There was a tense silence.
“I didn’t know you felt that way,” said Commodore Druid before adding a, “Sir.”
“Because I didn’t until recently,” I said flatly.
“Sunlight is the best disinfectant,” Spalding opined, “so long as you don’t get burned. The government doesn’t like whistleblowers,” he finished with a warning, “been known to put a few of those blokes in prison and throw away the key. Why, I’ve heard of floating dungeon ships that flitter from one uninhabited star system to the next and no one not even the crew of the ship, much less the prisoners, knows where they are or where they’re going.”
“That’s a risk I’m willing to run considering, several of the alternatives appear a lot worse. It’s time to cut throu
gh the lies and go directly to the people,” I said.
“You’re the Admiral,” said Laurent.
“You’re the fleet commander,” Druid muttered.
“The New Confederation wants to throw us under the hover-bus as its final act before dissolving the Assembly? We’re going to flood the waves with news that the Multi-Sector Patrol Fleet has just finished liberating Sector 26 and call for governmental support in liberating 27 as well,” I said coldly. “I’ll admit I was hesitant before because it’s not exactly a winning hand, but after consulting with Akantha and my Chief of Staff, and now all of you, I think it’s the best play at waking up the populace,” I added. “After all of the sacrifices the spacers of the Multi-Sector Patrol Fleet have made for the people of the Spine, it’s important they know what we’ve done for them and for us to know where they stand.”
“Where the people stand?” Druid’s brows shot up. “I hope you’re not implying that they should be held accountable for the actions of a few politicians with guns to their heads—with guns to the head of everyone in the Spine, for that matter.”
“I don’t blame anyone for someone else’s actions. Unless they endorsed it knowing full well what they were doing, and even then I’m not like some dictator or king of old,” I said.
“That’s a relief to hear, Sir,” Laurent said cautiously, “it doesn’t take a genius to understand we’ve been left out in the proverbial cold as of right now. Not to mention the way the Assembly and people of Central mistreated you and your wife.”

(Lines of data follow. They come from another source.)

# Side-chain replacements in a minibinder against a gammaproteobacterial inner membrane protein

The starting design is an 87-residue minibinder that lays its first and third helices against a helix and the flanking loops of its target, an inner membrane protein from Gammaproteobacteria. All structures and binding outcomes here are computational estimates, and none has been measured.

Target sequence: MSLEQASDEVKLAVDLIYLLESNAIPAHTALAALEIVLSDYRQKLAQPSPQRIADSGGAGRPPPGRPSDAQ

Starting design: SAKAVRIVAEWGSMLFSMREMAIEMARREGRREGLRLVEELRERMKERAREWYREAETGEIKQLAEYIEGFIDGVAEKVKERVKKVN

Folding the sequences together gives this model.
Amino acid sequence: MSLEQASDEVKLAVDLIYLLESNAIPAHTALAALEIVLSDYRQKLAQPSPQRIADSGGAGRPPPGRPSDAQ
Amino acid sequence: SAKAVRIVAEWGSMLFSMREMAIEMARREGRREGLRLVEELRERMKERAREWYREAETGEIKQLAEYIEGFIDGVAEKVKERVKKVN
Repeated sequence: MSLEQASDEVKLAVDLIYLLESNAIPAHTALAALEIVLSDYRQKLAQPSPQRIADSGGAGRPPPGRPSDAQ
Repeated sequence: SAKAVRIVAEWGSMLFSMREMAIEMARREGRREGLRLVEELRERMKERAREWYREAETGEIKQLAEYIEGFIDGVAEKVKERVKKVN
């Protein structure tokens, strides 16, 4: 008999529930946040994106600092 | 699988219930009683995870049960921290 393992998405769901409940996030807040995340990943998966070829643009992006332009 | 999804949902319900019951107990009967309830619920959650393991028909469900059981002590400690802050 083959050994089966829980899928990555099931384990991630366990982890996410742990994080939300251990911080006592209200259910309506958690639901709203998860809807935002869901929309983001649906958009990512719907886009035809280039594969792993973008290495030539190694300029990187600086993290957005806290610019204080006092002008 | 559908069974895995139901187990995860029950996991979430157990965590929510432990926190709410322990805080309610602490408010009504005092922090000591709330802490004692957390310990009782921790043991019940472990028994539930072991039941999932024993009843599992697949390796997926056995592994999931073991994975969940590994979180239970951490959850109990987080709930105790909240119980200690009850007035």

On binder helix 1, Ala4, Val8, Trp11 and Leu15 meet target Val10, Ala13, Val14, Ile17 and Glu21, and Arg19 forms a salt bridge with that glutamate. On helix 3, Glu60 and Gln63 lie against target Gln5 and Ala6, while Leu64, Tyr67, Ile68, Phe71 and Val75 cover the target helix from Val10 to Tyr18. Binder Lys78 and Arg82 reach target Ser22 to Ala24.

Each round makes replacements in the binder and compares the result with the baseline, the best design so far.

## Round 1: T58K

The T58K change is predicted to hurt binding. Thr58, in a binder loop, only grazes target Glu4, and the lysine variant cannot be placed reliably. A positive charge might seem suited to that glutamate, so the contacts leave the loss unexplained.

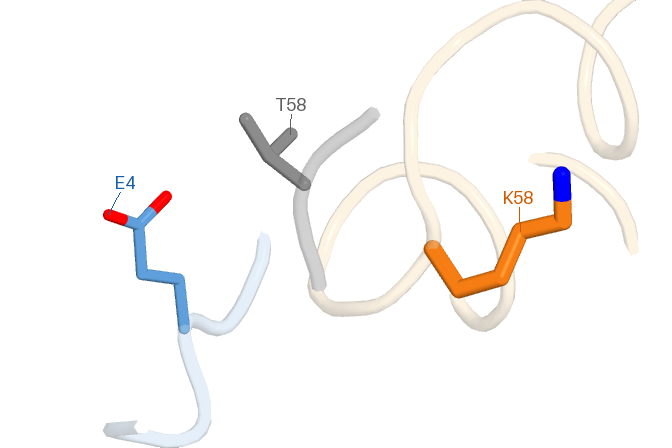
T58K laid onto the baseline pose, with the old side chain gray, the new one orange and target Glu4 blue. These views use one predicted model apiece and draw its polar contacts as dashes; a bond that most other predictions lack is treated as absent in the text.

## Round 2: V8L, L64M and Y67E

“For all of our spacers from Capria, let me make a few thing clear: I am not going to go on some pogrom because my feelings were hurt and we were left to die at the hands of the Empire. The people of the Spine are free to do whatever they want,” I said flatly. “But that doesn’t mean I’m not going to fight tooth and nail to get the truth out there and hope for the better nature of men to shine through gaining us a ground swell of support right when we need it. What it does mean is that I’m not about to lay down and die just because it’s convenient. Jason Montagne and the MSP lay down and die for no one,” I said.